I wonder if some trash is in the sediment bowl housing?  The only other option is junk in the air cleaner.  Those two options seems to me to be the only way to cause the problem.

Is there a way to remove the "steel wool" substance in the air cleaner so as to clean it well?  I'm assuming the bottom (inside the cup) with the radial lines comes out, but for some reason the bottom on my Super A doesn't want to budge.  Am I thinking correctly here?
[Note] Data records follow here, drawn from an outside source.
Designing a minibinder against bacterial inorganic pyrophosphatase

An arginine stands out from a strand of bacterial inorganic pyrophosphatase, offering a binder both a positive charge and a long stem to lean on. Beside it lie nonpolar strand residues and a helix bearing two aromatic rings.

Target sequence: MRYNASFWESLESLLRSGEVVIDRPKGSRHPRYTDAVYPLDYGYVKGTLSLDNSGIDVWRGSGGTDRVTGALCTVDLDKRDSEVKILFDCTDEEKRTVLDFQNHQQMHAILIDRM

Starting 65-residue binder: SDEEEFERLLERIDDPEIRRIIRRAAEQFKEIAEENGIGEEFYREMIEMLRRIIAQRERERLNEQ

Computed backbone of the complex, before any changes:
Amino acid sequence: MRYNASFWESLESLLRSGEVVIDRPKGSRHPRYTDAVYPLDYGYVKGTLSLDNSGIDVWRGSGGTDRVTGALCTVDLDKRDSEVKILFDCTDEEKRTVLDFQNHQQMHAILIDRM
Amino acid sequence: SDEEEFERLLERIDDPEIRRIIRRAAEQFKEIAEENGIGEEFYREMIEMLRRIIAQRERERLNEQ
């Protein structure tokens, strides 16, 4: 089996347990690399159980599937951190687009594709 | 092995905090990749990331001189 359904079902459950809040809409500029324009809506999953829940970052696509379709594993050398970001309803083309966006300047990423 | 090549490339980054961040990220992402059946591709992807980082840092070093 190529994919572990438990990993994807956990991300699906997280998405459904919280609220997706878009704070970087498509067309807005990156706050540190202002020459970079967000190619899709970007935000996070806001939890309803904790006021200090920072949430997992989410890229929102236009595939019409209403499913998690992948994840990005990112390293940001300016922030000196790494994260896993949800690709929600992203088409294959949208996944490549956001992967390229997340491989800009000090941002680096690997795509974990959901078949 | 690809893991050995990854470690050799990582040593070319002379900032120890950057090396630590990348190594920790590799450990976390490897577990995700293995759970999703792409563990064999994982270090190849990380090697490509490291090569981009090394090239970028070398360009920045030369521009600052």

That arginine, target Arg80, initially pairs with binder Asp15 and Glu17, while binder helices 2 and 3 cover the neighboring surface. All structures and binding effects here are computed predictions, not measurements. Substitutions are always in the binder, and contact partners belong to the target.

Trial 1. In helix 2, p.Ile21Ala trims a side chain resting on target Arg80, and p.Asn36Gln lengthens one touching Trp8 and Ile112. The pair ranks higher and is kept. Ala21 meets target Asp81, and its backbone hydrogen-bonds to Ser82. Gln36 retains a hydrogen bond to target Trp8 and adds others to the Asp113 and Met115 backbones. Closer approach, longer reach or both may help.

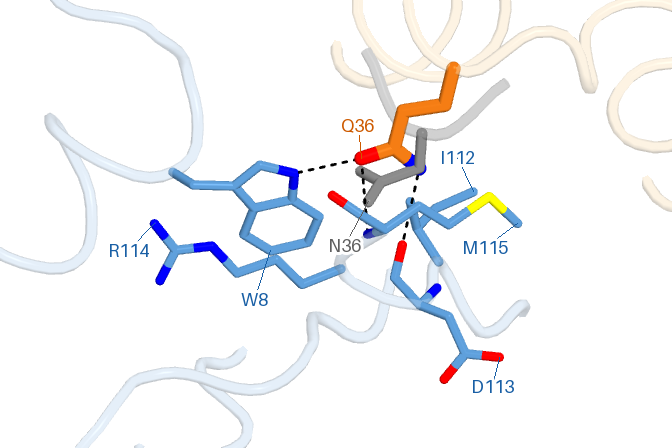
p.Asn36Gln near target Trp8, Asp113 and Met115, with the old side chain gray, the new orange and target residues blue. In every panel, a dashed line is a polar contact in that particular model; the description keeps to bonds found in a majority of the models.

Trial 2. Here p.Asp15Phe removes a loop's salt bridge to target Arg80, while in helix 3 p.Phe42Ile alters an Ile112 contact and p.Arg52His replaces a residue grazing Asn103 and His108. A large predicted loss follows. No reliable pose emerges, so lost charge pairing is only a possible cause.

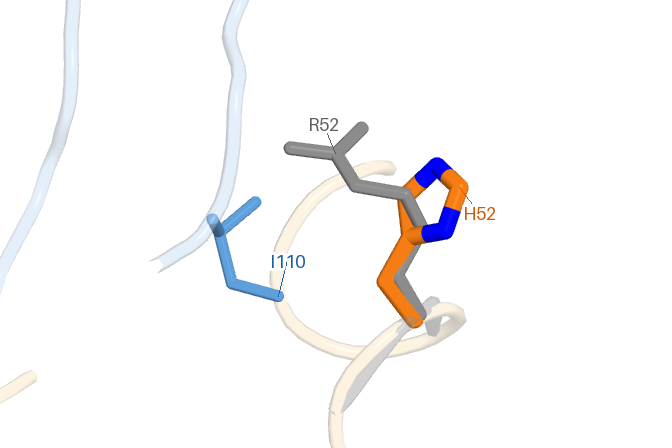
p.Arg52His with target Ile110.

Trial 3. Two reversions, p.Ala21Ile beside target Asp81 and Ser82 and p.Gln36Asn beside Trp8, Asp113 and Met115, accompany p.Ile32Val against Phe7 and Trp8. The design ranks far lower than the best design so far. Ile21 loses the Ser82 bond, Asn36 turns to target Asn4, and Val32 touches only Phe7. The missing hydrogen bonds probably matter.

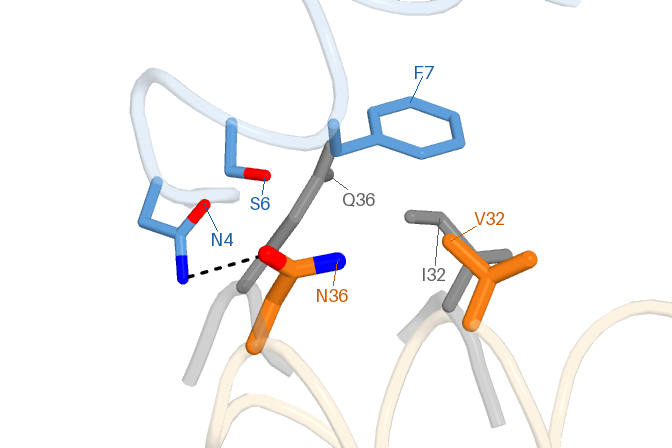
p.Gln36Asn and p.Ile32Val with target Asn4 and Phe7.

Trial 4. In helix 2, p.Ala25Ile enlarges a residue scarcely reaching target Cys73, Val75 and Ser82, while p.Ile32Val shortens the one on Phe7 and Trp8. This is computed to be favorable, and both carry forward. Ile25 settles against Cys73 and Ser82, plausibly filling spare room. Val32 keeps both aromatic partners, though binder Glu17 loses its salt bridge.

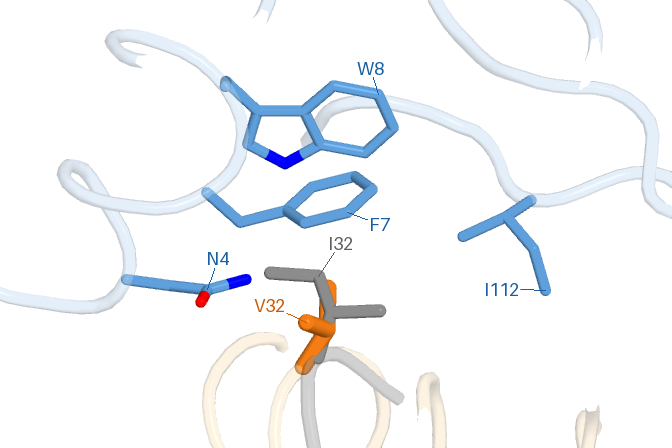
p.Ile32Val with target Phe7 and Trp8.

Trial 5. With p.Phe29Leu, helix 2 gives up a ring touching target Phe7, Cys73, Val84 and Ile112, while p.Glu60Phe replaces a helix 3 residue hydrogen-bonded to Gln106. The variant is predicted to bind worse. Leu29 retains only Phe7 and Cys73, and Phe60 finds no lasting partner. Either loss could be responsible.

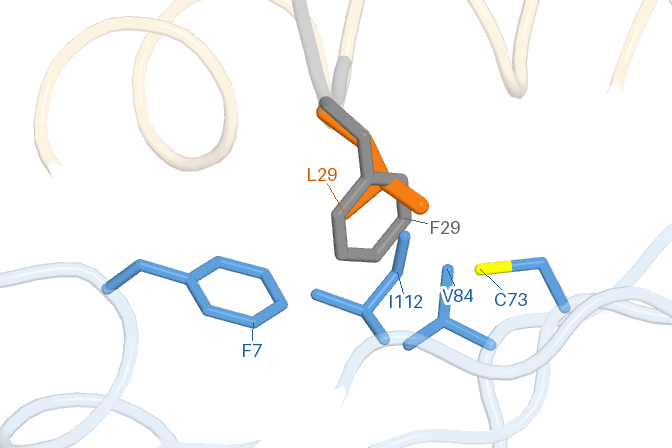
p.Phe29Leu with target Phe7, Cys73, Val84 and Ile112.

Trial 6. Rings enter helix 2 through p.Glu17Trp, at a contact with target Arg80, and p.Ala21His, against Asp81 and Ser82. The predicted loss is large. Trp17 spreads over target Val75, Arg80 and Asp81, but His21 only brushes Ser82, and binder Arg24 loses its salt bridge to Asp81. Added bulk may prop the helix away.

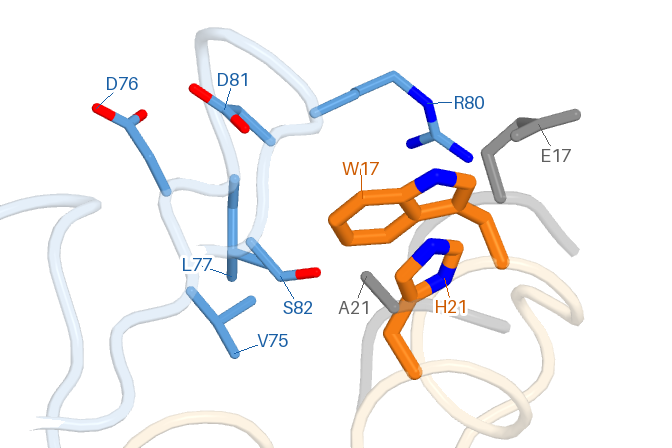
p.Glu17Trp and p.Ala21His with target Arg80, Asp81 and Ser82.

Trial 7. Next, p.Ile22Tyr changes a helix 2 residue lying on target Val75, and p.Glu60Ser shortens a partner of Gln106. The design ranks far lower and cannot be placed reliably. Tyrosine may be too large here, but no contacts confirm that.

Does this model air cleaner come apart?

Thanks for the tip, Charlie!  I'll remember that one for future reference.

Ben W.


On 7/16/2012 12:47 PM, Charlie V wrote:
> Ben,
>
> ,Having read all of the good suggestions given so far, I will offer 
> one more.  If Mike Sloan's (Hi Mike) propane suggestion does not help, 
> how about "borrowing a carburetor from one of your other Farmall A's 
> and putting it on the problem one.  If the gas line is at a different 
> position on the borrowed carb, borrow the other gas line to go with 
> it.  The time investment will be small compared to what you have 
> already done.  That should tell you once and for all if the 1/2 choke 
> problem and the hard starting is carb caused.  After you prove that it 
> is, you would need to look to replace that carb with another (used 
> preferably), or get a good kit for yours, or find a clogged fuel 
> passage that has been missed so far..  If the problem is not carb 
> caused, you would at least not waste any more time going down that 
> road.
>
> Some might ask why mess up a good running tractor for one that runs 
> poorly.  It should not mess up the good running tractor for any longer 
> that the time needed to change the carb over, test run, and change it 
> back.
>
> Good luck,
>
> Charlie V.
>
>
>
>
> On Sun, Jul 15, 2012 at 9:03 PM, Ben Wagner <supera1948 at gmail.com> wrote:
>> Good Evening,
>>
>> It's been awhile since I have had to bring you an issue on my Farmall 
>> Super A.  It has always been hard to start, taking a long time of 
>> cranking (normally two periods of three seconds each) before it will 
>> begin to fire.  Lately, the electrical system has acted up, and I am 
>> trying to start it with a hand crank.  It's great exercise, but not 
>> the greatest use of my time.  It took a good 20 some turns with the 
>> hand crank to get it to start firing tonight.  I'm surprised my arm 
>> can still type!
>>
>> Is there any sort of "trick" some of you know of to convince a 
>> tractor to start easier with a hand crank?
>>
>> In case it is important, the Super A has a good magneto, D21 spark 
>> plugs, and a Zenith carb.  It also only runs well on half choke, and 
>> there are no adjustments on the Zenith beyond the idle mixture.  I 
>> know the impulse coupling works, unless I am mistaken.
>>
>> Thanks for your help.  I'm sure all of you have had the tractor that 
>> won't start well with a hand crank!